Brown and Outram's efforts were much assisted by the appointment of Gernan Wheatcroft to manage the canal at Bugsworth and Whaley Bridge. He proved so efficient that he was able to use the threat of resignation to gain the addition of £30 to his £75 a year salary to keep and maintain a horse to assist him in his duties. In a move that would not disgrace a modern marketing organisation, the quarry owners retained Outram's future father-in-law, Dr. James Anderson, the Scottish agricultural expert, to write a treatise on the benefits of lime in farming, which they published.

Trade increased rapidly and it was becoming necessary to double the railways.
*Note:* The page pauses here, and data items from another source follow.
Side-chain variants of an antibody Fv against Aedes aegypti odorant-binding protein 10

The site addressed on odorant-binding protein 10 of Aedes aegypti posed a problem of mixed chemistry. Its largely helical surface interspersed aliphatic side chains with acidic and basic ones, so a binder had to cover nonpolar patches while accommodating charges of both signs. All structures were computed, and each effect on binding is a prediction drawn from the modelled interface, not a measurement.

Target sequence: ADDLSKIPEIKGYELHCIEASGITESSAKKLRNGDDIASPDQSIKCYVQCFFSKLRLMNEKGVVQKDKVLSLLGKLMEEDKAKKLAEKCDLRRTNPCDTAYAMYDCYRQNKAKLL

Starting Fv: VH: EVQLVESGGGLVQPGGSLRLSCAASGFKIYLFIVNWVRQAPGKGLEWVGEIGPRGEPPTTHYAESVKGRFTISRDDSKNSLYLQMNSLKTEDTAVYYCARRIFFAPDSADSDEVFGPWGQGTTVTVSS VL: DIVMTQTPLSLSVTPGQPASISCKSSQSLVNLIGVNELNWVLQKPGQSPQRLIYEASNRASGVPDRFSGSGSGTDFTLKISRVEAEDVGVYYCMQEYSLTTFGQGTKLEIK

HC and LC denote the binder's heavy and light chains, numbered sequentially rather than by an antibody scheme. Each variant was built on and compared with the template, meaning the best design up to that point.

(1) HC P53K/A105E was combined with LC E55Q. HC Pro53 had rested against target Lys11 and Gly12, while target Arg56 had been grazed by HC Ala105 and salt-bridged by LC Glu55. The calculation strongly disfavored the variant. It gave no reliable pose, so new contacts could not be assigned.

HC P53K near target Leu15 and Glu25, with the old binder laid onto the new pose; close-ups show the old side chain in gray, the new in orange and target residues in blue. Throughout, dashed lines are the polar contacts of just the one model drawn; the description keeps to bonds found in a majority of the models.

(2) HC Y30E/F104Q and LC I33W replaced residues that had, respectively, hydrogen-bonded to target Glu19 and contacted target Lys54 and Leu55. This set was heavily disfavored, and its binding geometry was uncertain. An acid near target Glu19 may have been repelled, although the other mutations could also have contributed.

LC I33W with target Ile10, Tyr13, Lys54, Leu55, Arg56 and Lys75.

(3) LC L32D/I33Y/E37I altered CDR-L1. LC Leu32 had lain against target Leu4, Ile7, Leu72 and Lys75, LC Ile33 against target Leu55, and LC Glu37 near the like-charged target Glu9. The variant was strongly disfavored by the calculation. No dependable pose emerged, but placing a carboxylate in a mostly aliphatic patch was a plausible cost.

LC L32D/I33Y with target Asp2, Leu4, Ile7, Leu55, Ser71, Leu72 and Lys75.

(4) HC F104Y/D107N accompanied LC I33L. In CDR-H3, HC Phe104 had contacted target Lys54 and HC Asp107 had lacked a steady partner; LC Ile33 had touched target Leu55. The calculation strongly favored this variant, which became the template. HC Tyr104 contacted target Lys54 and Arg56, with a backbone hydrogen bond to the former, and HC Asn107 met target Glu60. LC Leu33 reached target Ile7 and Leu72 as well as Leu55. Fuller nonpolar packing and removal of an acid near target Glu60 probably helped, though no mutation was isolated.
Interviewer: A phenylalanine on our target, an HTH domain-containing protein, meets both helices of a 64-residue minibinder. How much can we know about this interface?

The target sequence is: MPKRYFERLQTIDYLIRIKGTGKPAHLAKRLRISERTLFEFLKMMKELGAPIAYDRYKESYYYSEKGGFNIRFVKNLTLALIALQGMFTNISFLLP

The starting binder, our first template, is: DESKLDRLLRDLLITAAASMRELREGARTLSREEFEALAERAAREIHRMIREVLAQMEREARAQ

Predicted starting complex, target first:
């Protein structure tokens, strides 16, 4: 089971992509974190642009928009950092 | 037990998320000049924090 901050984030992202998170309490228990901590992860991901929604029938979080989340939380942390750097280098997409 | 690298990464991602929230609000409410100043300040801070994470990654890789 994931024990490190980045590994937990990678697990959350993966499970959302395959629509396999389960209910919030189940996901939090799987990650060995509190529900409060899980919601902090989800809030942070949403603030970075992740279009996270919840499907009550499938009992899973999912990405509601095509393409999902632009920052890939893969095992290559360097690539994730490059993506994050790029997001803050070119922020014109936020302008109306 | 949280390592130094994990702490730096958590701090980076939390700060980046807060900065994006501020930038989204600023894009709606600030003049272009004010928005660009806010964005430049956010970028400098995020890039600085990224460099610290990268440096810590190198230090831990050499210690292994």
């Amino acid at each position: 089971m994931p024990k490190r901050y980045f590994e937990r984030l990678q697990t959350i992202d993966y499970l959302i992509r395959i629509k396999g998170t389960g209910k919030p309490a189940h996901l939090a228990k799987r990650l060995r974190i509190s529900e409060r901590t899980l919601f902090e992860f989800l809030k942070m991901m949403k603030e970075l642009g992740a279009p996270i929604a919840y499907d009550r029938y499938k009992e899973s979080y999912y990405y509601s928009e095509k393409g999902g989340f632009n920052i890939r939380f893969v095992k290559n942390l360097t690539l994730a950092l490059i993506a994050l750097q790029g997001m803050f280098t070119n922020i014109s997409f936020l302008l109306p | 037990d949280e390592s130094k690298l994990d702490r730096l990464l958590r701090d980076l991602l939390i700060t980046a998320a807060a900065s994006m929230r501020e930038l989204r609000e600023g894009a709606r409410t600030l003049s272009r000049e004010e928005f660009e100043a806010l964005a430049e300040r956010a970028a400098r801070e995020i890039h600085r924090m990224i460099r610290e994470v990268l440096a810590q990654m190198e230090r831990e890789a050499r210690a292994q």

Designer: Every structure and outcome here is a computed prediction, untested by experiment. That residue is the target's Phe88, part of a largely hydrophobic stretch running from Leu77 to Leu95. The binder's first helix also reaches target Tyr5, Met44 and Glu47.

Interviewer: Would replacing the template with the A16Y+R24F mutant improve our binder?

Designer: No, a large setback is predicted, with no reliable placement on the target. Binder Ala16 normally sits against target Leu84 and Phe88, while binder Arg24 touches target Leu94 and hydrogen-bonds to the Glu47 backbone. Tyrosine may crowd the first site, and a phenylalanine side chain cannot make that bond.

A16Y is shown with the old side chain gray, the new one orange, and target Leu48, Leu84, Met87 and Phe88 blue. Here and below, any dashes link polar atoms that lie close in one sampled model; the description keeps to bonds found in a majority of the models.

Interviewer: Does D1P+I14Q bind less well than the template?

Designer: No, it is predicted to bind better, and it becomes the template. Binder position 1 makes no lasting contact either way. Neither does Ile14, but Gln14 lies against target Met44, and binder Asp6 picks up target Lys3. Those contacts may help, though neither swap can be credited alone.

Attracting suitable labour was also a problem. Cottages were rented to convert into dormitories, and Wheatcroft opened a shop where goods could be purchased cheaply. At one point, the employers offered "a good flannel waistcoat and trousers" for each worker, plus a jug of ale each day.

The Marple railway was still a serious bottleneck. The canal company still lacked funds to complete the Marple locks and the Combs Reservoir that would be necessary. A petition to Parliament was considered but, finally, £24,000 was borrowed from Samuel Oldknow and Arkwright and the work was completed in 1805.

At Bugsworth, limestone brought down the tramway was either put into boats to be taken to Manchester and beyond or it was put into lime kilns to be burnt to produce quick lime. The trade in limestone and quick lime (also known as burnt lime), as well as the transport of coal into the basin for firing the kilns, accounted for the greatest proportion of the Canal Company's income.

===Decline===
With the coming of the railways, the canal began to lose its business and in the 1920s the Peak Forest Tramway and Bugsworth Basin closed. Later, the lower level of the canal and Marple locks fell into disuse, to the extent that by the early 1960s the lower part of the canal was impassable.

===Restoration===
In the late 1960s and early 1970s, the Peak Forest Canal Society and the Inland Waterways Association campaigned for the restoration of the Peak Forest and Ashton Canals, and they reopened on 1 April 1974. The Lower Peak Forest Canal, from Dukinfield Junction to Marple, was one of seven stretches of canal formally designated as remainder waterways that were re-classified by the British Waterways Act 1983 of 8 February 1983. Under the act, a total of 82 route miles (132 km) were upgraded to Cruising Waterway Standard.

Bugsworth Basin remained derelict for much longer, but was the subject of long-term restoration attempts by the Inland Waterways Protection Society. It was finally re-opened to navigation in 2003 after professional restoration work was undertaken by British Waterways.

In October 2021, lock numbers 5, 7, 9 and 16 were among 142 sites across England to receive part of a £35-million grant from the government's Culture Recovery Fund.